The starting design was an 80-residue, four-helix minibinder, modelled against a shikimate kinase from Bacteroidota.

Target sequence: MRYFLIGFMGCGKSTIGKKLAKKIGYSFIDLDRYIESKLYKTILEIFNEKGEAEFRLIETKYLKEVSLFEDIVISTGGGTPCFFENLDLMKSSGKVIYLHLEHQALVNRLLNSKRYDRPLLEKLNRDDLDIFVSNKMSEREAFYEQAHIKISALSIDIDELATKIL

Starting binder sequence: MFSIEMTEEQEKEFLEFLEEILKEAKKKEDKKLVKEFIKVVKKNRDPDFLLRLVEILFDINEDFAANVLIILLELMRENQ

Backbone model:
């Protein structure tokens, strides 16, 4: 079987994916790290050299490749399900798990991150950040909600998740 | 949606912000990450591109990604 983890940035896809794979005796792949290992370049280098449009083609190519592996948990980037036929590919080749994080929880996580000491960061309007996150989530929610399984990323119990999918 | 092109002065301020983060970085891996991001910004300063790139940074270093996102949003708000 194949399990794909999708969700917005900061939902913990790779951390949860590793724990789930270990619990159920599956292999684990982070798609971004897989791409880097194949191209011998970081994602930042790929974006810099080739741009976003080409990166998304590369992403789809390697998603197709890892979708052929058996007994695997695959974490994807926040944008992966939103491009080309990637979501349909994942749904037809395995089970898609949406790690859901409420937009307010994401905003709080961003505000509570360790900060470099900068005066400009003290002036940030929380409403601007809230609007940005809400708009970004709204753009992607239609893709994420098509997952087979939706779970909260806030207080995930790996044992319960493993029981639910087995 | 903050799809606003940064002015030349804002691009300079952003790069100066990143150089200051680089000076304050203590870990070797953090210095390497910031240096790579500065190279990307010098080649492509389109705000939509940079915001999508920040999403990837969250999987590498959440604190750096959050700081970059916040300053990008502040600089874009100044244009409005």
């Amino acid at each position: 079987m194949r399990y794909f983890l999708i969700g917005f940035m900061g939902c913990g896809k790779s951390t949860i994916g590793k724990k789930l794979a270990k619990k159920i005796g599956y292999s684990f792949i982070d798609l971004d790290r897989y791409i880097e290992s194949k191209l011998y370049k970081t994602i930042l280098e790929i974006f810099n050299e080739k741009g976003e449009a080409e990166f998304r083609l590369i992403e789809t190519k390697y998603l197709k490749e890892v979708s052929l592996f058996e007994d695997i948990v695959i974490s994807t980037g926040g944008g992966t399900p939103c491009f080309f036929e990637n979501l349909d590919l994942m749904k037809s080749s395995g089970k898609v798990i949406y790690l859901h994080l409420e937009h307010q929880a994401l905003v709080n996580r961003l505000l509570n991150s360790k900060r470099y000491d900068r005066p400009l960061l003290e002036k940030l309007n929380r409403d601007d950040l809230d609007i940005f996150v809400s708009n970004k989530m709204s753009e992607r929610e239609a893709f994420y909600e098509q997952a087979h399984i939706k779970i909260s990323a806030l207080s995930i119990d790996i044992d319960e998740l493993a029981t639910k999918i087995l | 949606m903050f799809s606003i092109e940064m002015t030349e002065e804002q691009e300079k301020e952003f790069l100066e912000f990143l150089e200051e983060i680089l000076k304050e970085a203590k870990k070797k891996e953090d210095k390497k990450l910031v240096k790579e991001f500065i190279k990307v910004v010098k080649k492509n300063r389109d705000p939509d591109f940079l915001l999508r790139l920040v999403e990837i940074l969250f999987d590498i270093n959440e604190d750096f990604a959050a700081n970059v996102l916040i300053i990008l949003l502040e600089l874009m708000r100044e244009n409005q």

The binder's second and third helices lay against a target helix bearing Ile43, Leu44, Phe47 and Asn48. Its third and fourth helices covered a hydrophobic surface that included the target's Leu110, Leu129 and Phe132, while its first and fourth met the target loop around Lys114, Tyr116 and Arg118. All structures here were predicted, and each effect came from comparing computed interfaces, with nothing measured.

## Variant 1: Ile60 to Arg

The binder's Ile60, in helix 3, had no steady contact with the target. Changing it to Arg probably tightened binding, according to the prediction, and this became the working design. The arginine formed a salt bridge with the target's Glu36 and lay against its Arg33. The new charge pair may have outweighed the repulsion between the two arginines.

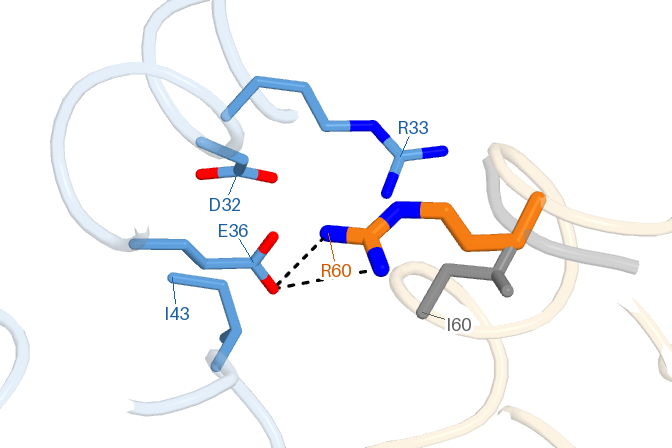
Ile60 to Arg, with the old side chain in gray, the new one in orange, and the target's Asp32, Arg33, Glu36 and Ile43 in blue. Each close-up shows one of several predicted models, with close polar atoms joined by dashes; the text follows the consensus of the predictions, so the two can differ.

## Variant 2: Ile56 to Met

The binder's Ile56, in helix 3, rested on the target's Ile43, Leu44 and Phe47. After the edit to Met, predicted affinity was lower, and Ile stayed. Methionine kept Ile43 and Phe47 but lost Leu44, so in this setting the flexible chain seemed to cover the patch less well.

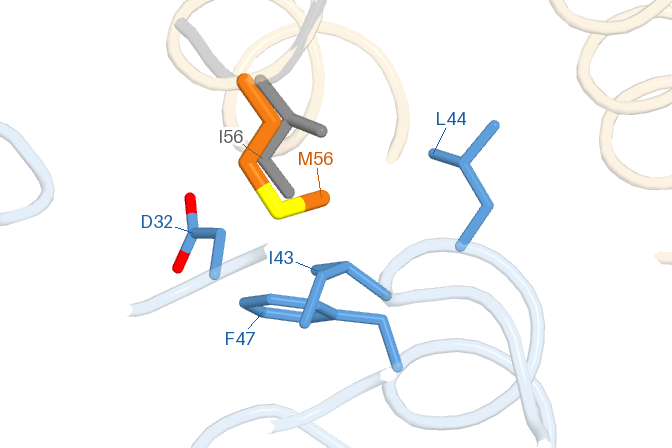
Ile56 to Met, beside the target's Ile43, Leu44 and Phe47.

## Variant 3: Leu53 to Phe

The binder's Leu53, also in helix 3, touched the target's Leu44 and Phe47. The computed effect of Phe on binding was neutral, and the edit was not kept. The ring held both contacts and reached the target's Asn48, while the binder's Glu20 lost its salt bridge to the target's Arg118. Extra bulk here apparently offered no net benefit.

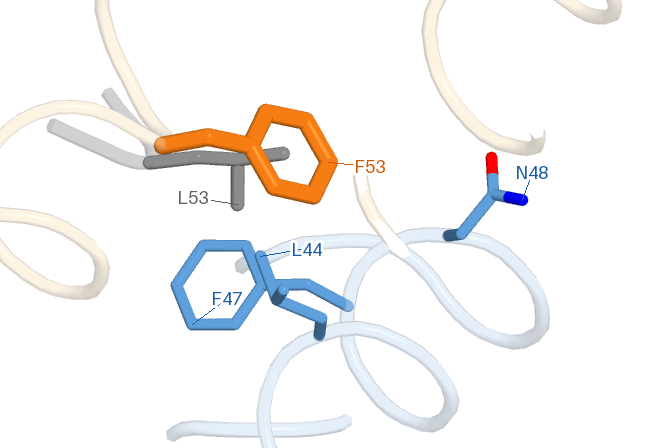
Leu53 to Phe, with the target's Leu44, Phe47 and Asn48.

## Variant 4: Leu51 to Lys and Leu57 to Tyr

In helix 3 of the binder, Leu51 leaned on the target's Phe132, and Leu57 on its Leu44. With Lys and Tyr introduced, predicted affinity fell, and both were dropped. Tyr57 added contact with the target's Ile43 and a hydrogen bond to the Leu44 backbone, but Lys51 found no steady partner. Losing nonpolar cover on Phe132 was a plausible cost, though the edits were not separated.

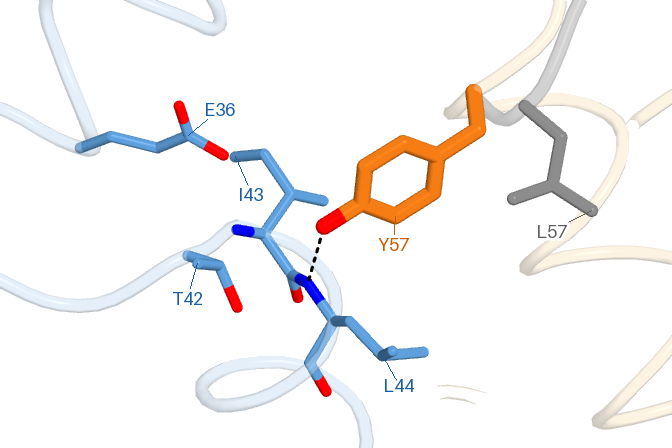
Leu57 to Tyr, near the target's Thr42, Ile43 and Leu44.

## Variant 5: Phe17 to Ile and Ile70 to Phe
== == ==
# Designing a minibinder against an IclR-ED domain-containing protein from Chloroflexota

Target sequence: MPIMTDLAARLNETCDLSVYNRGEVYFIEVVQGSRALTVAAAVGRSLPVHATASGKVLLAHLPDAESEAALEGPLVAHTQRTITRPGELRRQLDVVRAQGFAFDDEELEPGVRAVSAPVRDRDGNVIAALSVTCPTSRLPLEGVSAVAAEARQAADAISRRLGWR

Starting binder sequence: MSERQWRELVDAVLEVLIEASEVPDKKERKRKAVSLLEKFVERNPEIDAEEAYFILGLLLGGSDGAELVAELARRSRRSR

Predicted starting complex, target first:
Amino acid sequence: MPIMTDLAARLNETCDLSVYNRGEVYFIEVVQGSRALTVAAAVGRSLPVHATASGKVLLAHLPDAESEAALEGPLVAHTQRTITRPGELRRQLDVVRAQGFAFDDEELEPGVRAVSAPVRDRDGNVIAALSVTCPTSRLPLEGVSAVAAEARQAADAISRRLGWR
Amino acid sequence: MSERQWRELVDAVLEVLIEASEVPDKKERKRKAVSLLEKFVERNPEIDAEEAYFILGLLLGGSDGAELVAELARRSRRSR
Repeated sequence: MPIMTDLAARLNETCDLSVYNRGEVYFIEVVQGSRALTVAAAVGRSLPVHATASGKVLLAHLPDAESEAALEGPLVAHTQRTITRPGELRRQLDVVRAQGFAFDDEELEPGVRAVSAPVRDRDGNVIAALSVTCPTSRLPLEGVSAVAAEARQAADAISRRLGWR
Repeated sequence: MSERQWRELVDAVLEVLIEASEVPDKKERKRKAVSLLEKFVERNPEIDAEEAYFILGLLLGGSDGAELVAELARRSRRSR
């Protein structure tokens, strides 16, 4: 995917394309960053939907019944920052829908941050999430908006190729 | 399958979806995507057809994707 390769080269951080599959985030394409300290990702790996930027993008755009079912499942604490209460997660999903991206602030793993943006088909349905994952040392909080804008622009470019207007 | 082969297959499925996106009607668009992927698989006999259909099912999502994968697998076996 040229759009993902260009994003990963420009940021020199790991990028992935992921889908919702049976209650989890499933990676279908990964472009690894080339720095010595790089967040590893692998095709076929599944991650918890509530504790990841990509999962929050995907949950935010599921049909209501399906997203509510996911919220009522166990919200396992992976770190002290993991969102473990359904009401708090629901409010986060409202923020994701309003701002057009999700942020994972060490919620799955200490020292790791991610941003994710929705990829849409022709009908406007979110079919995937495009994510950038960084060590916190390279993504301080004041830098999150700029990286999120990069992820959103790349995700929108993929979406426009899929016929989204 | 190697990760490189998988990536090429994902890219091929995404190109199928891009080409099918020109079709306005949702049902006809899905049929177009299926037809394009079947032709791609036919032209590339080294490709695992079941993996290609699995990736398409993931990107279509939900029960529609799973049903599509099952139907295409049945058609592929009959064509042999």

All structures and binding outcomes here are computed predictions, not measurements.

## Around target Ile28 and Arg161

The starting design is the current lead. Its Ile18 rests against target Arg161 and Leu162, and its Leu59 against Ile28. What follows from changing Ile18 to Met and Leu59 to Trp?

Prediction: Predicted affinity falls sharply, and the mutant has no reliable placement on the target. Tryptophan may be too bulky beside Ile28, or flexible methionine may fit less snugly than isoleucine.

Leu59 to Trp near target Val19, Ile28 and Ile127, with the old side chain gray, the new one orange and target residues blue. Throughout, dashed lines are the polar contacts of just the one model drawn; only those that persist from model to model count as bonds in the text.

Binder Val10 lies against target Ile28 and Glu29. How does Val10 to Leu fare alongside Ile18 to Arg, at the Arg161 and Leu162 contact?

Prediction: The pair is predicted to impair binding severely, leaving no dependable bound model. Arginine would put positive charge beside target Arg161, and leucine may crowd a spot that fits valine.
== == ==
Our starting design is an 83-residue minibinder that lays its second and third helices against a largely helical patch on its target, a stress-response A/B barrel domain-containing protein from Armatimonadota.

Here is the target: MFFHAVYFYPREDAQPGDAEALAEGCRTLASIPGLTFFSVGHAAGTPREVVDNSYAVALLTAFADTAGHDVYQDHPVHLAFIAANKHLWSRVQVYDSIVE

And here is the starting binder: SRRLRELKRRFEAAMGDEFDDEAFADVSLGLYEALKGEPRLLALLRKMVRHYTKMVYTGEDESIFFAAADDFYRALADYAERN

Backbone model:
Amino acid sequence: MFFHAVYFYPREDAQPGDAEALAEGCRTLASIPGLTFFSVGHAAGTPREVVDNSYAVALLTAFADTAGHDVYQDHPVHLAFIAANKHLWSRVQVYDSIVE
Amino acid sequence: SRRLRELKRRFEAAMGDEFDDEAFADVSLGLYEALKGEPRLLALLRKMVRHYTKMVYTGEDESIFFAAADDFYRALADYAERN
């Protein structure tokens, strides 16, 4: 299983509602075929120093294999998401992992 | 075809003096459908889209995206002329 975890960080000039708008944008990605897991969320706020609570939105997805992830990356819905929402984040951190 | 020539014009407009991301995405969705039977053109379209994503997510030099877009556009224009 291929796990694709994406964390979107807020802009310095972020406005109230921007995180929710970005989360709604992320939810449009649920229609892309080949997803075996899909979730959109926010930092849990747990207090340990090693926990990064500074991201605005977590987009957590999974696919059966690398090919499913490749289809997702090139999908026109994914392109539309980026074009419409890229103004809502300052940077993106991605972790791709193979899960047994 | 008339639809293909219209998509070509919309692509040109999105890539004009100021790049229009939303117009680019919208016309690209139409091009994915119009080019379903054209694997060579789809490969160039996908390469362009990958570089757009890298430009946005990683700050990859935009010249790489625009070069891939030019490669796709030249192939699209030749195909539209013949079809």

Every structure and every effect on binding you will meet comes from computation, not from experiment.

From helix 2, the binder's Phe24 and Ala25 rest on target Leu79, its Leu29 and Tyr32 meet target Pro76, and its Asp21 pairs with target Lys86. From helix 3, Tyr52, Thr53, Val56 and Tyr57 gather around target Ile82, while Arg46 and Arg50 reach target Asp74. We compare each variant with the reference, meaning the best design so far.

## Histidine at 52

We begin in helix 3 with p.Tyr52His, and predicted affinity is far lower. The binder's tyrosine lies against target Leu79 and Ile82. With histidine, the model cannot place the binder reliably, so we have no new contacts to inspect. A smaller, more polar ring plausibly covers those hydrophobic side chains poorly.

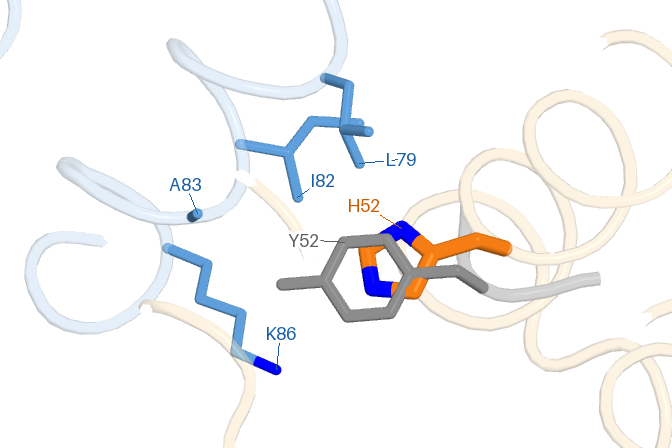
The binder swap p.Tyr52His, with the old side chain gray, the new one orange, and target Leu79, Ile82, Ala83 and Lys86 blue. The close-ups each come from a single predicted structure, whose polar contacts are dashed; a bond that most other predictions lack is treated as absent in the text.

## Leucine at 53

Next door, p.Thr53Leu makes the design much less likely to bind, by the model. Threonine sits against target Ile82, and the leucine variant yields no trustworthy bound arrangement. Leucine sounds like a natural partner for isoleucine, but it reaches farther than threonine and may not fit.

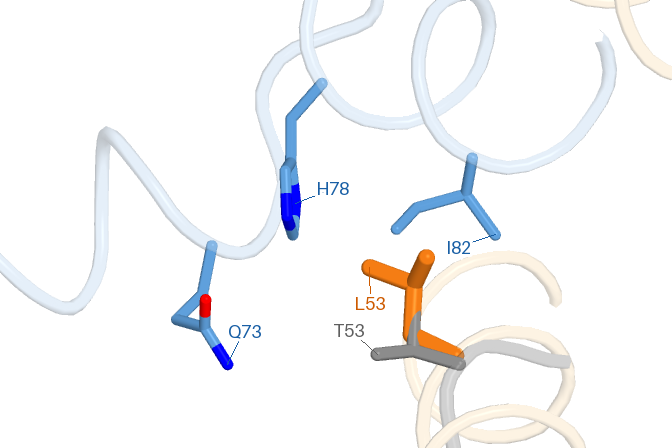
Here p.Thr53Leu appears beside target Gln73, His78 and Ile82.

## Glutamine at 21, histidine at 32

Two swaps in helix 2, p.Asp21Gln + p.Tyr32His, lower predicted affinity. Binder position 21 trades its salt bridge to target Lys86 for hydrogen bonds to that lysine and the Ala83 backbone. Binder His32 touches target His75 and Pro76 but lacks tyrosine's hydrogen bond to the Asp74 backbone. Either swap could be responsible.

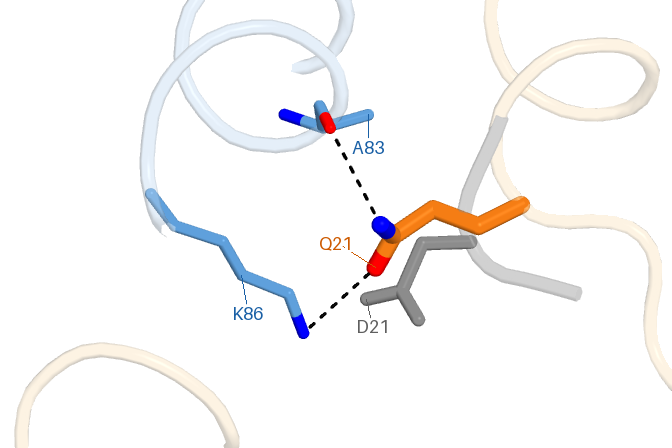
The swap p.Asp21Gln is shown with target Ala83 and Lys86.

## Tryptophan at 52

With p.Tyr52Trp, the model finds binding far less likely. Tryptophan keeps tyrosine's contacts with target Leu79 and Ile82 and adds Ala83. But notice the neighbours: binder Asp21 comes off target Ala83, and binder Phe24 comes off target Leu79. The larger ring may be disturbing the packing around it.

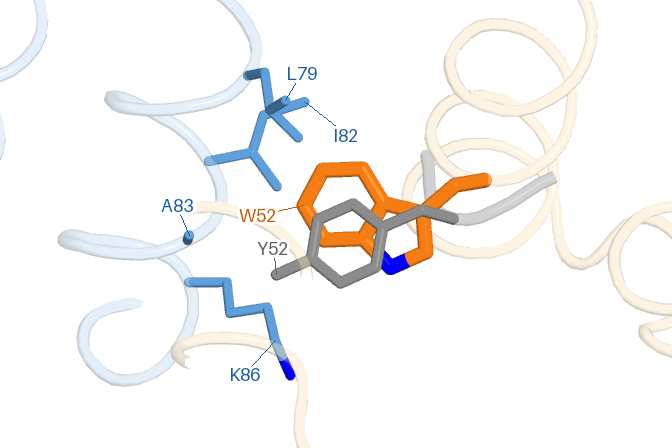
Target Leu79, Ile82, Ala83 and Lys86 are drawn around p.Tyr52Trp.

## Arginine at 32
== == ==
** Brief **
Copy out, from the listing above, every line that contains the word "containing".

** Result for this task **
# Designing a minibinder against an IclR-ED domain-containing protein from Chloroflexota
Our starting design is an 83-residue minibinder that lays its second and third helices against a largely helical patch on its target, a stress-response A/B barrel domain-containing protein from Armatimonadota.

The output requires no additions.